• Assignment:
Where a line of the listing below includes the word "MKLSEEDLEVISDFFLDRFIEQIEAYVGSKGYKISPEKAKKLKEQFYKEFYKDYGIELSAEDYKVQLSYFLEDAKEYGDEEFIEQVKKFMKLLQ", reproduce that line.

• Task material:

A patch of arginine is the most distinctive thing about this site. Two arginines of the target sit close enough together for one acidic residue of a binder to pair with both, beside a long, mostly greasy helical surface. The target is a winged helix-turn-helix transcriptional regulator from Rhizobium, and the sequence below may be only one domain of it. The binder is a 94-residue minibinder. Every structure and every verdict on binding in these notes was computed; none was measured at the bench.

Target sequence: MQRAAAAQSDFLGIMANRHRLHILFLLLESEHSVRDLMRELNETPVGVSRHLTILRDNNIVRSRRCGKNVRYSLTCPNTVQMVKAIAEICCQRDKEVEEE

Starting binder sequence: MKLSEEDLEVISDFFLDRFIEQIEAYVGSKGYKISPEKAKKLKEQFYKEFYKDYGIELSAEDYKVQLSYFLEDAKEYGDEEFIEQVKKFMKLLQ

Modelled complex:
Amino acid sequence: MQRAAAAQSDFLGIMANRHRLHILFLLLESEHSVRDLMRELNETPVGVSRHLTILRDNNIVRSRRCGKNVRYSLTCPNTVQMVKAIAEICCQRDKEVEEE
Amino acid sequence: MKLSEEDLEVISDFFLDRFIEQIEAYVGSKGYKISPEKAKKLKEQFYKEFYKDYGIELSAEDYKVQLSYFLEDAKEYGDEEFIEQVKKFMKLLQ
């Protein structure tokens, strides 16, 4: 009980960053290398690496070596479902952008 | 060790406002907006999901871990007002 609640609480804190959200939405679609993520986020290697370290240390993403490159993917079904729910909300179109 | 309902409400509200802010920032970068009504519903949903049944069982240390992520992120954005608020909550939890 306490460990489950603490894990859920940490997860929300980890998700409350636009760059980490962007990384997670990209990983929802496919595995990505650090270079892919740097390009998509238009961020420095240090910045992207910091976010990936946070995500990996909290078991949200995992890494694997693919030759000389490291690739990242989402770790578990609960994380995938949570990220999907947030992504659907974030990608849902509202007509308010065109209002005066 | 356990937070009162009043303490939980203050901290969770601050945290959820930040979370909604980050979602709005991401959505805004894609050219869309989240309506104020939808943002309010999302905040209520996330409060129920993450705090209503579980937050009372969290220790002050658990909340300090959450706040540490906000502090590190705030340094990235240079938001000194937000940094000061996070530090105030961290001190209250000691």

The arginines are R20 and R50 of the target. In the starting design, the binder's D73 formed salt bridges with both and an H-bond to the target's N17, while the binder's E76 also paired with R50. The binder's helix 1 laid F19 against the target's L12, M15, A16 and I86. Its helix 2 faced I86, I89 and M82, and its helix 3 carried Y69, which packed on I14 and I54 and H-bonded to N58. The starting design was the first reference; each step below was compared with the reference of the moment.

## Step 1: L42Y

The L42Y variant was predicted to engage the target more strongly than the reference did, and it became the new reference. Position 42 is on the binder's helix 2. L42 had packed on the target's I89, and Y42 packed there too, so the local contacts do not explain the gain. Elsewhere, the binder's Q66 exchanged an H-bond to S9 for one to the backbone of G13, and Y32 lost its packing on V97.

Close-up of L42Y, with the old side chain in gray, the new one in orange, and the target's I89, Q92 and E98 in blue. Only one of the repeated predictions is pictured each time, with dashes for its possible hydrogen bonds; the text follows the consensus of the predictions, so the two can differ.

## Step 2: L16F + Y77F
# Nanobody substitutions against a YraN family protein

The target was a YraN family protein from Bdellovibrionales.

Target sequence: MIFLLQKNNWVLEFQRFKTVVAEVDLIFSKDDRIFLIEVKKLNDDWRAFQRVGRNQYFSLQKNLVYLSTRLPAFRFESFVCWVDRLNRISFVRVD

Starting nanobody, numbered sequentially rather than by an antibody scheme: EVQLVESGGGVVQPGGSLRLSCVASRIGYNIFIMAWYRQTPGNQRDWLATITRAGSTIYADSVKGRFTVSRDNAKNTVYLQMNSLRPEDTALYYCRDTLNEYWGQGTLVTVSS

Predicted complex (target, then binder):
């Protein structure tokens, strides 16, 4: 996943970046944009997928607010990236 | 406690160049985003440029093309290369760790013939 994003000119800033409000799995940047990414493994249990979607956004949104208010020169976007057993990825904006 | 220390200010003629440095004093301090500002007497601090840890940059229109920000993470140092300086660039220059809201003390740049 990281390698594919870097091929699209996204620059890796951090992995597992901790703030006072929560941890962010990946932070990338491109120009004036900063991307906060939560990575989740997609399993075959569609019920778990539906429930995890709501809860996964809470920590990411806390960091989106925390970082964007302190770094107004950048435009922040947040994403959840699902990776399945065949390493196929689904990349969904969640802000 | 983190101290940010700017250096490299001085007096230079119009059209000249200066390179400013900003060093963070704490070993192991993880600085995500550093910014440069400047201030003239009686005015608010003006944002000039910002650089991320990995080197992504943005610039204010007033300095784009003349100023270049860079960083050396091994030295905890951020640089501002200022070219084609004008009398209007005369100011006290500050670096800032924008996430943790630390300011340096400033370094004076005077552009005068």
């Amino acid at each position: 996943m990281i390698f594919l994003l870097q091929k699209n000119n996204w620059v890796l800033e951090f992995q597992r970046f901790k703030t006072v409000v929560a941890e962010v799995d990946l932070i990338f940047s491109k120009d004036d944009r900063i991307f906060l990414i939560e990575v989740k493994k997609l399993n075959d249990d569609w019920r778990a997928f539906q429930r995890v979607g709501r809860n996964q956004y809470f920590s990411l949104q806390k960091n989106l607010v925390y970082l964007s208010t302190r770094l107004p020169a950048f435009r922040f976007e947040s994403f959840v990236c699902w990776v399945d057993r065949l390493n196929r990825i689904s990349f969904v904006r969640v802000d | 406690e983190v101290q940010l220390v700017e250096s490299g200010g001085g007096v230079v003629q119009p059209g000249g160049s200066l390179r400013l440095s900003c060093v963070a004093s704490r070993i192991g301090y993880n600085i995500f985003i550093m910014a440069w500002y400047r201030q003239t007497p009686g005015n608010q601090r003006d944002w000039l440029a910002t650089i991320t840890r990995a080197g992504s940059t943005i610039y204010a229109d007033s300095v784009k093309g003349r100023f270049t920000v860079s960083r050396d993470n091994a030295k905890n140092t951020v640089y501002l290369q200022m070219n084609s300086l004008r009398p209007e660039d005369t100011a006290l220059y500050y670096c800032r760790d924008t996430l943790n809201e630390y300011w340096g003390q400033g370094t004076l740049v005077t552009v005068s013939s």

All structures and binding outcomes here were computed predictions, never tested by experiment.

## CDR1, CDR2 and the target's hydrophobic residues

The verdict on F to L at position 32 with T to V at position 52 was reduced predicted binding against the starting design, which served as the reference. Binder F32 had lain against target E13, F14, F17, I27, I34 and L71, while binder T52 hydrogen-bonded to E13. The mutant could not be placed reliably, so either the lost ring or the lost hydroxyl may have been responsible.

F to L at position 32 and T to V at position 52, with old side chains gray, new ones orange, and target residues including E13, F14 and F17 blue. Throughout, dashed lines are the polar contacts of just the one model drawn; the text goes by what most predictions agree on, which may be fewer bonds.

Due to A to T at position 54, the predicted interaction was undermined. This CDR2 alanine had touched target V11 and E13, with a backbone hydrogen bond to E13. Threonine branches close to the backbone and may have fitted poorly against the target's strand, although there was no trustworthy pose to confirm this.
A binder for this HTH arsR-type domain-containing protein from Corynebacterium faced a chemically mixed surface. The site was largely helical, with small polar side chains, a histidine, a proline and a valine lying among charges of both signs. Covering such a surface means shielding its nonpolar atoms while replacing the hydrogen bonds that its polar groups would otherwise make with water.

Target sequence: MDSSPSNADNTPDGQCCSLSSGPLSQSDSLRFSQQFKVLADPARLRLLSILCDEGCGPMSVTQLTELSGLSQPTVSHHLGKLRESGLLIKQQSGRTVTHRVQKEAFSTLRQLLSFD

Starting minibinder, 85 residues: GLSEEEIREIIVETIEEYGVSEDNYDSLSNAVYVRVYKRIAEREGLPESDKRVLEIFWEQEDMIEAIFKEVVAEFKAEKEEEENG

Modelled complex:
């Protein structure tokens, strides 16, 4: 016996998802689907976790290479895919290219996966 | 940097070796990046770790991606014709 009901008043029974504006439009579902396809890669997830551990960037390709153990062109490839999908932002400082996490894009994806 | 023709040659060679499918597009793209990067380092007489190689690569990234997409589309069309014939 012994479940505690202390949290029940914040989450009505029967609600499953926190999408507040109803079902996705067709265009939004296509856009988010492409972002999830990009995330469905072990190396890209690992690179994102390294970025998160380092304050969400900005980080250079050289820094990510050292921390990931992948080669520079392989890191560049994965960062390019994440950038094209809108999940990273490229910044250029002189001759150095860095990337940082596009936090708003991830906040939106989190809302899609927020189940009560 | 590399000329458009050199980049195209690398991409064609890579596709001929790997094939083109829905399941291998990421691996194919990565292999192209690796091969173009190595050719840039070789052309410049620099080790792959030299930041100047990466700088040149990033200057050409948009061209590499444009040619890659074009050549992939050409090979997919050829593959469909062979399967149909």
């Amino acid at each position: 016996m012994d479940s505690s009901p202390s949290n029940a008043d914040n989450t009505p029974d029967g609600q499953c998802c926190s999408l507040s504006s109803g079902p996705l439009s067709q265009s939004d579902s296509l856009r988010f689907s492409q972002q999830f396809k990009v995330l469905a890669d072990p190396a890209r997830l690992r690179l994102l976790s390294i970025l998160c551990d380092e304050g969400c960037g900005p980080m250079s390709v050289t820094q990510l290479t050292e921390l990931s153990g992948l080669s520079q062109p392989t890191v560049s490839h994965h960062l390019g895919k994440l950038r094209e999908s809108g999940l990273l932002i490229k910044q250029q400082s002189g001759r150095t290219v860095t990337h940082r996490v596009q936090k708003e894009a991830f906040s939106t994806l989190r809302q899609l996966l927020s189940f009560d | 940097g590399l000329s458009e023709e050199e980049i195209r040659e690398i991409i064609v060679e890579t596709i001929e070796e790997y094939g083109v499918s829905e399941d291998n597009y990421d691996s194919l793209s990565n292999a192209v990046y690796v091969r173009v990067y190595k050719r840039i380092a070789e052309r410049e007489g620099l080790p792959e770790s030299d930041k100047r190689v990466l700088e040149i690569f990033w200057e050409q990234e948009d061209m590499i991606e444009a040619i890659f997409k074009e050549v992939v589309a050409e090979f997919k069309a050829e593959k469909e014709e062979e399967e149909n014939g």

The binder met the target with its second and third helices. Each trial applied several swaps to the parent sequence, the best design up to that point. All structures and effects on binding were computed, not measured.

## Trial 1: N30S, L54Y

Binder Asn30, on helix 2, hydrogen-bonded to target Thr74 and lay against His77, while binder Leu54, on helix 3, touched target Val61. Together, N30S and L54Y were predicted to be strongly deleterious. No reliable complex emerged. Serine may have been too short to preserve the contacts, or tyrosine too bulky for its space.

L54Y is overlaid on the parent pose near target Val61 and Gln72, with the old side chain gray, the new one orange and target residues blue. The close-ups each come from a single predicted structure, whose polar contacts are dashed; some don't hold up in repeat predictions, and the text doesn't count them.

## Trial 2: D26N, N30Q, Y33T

• Exercise output:
Starting binder sequence: MKLSEEDLEVISDFFLDRFIEQIEAYVGSKGYKISPEKAKKLKEQFYKEFYKDYGIELSAEDYKVQLSYFLEDAKEYGDEEFIEQVKKFMKLLQ
Amino acid sequence: MKLSEEDLEVISDFFLDRFIEQIEAYVGSKGYKISPEKAKKLKEQFYKEFYKDYGIELSAEDYKVQLSYFLEDAKEYGDEEFIEQVKKFMKLLQ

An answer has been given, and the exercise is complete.